ART. 19 – The Treasurer is delegated by the President for the ordinary administration of the Association, particularly for the management of the association’s funds. They have the authority to collect sums and values, make payments, issue receipts, and carry out active and passive banking operations.

The Treasurer maintains and updates the membership book, handles correspondence, and supervises the administrative and economic activities of the association.

This position can also be held by the Secretary General if determined by the assembly.

TITLE VIII

THE SCIENTIFIC COMMITTEE

ART. 20 – The Scientific Committee is composed of at least three members appointed by the Board of Directors.

The Committee elects a President from among its members.

The members are eligible for reappointment, and the term of office is three years.

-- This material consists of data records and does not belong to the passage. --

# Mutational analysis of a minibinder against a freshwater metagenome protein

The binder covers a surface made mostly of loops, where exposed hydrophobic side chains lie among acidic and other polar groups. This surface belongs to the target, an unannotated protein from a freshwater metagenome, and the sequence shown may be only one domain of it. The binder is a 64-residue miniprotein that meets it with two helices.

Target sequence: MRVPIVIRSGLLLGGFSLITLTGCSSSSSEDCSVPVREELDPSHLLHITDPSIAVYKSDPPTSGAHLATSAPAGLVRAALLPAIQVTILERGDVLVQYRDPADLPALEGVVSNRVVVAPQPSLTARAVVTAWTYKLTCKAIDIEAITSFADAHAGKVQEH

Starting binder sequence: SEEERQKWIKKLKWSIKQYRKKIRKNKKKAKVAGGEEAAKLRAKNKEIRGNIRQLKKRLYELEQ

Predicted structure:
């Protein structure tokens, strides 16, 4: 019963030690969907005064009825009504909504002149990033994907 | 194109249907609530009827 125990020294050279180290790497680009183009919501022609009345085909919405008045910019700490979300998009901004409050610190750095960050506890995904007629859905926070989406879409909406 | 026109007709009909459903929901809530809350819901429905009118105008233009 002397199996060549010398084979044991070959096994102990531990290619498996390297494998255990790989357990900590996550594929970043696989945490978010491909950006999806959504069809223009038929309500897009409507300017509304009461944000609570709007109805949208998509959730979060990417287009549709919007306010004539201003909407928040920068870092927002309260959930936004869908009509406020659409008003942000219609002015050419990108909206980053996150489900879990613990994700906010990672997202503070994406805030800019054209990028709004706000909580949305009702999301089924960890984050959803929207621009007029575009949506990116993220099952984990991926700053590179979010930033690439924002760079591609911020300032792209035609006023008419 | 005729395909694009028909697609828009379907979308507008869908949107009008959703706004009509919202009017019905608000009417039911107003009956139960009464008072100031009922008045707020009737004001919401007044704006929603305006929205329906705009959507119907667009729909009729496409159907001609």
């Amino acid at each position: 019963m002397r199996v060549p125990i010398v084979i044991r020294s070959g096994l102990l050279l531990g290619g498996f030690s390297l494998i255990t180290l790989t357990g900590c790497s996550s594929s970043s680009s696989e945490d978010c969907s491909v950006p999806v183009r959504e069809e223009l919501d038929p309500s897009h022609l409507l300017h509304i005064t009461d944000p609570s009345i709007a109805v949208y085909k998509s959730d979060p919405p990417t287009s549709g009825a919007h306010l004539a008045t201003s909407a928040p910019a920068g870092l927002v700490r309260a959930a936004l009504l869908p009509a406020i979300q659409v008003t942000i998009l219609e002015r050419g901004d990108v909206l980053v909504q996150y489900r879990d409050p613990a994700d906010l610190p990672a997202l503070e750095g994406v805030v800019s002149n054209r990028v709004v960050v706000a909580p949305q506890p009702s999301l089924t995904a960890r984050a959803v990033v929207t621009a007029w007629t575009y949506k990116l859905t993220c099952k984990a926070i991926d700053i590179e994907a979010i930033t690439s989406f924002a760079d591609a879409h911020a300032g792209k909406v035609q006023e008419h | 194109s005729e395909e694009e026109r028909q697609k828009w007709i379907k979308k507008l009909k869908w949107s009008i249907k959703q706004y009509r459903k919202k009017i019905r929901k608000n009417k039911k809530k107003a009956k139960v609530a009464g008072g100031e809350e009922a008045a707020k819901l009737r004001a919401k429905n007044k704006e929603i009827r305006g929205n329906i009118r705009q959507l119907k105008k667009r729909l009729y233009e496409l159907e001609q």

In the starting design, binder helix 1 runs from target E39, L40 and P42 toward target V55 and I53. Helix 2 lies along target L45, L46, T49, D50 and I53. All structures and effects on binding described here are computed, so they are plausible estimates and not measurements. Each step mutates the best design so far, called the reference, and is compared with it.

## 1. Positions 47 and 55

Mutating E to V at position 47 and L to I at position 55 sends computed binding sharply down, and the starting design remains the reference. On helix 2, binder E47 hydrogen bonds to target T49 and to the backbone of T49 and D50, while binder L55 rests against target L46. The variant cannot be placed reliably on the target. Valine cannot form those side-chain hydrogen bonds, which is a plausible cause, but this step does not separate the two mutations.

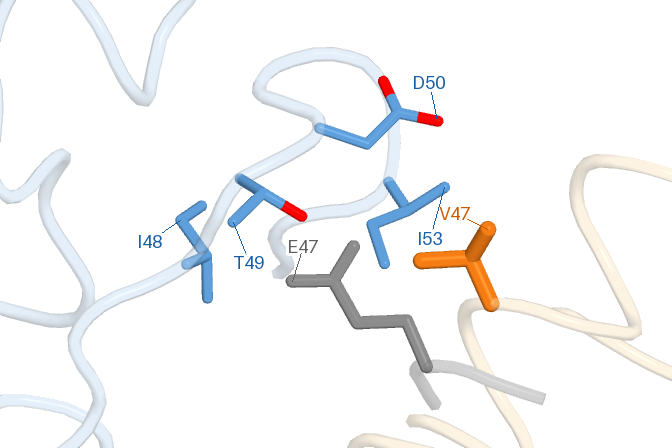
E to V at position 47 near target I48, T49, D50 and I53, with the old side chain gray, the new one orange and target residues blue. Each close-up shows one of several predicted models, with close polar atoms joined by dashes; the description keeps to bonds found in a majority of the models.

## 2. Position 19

The Scientific Committee provides advisory opinions to the Board of Directors on all scientific and cultural initiatives of the Association.

TITLE IX

THE COMMON FUND

ART. 21 – The Common Fund is intended for carrying out all the activities of the association.

The Common Fund of the association is constituted by:

a) Membership fees paid by the Members;
b) Any other proceeds generated from the activities and initiatives of the association;
c) Surpluses from management;
d) All contributions and movable and immovable assets acquired for any reason;
e) Reserve fund;
f) Legacies and donations.

ART. 22 – In the event of the dissolution of the association, the assets will be allocated to associations pursuing similar purposes or for public utility purposes.

ART. 23 – The fiscal year runs from January 1st to December 31st, and the financial statements must be submitted to the Assembly for approval by April 30th of the following year.

The distribution of profits or surpluses, funds, or reserves is prohibited unless the destination or distribution is required by law.

ART. 24 – For the implementation of the provisions contained in this Statute, the Board of Directors shall issue the internal regulations.

ART. 25 – Any disputes between members or between members and the association or its organs shall be submitted to the jurisdiction of the Board of Directors, which shall decide “ex bono et equo” without formalities or procedures.

ART. 26 – Any matters not provided for in this statute shall be governed by the applicable laws and regulations.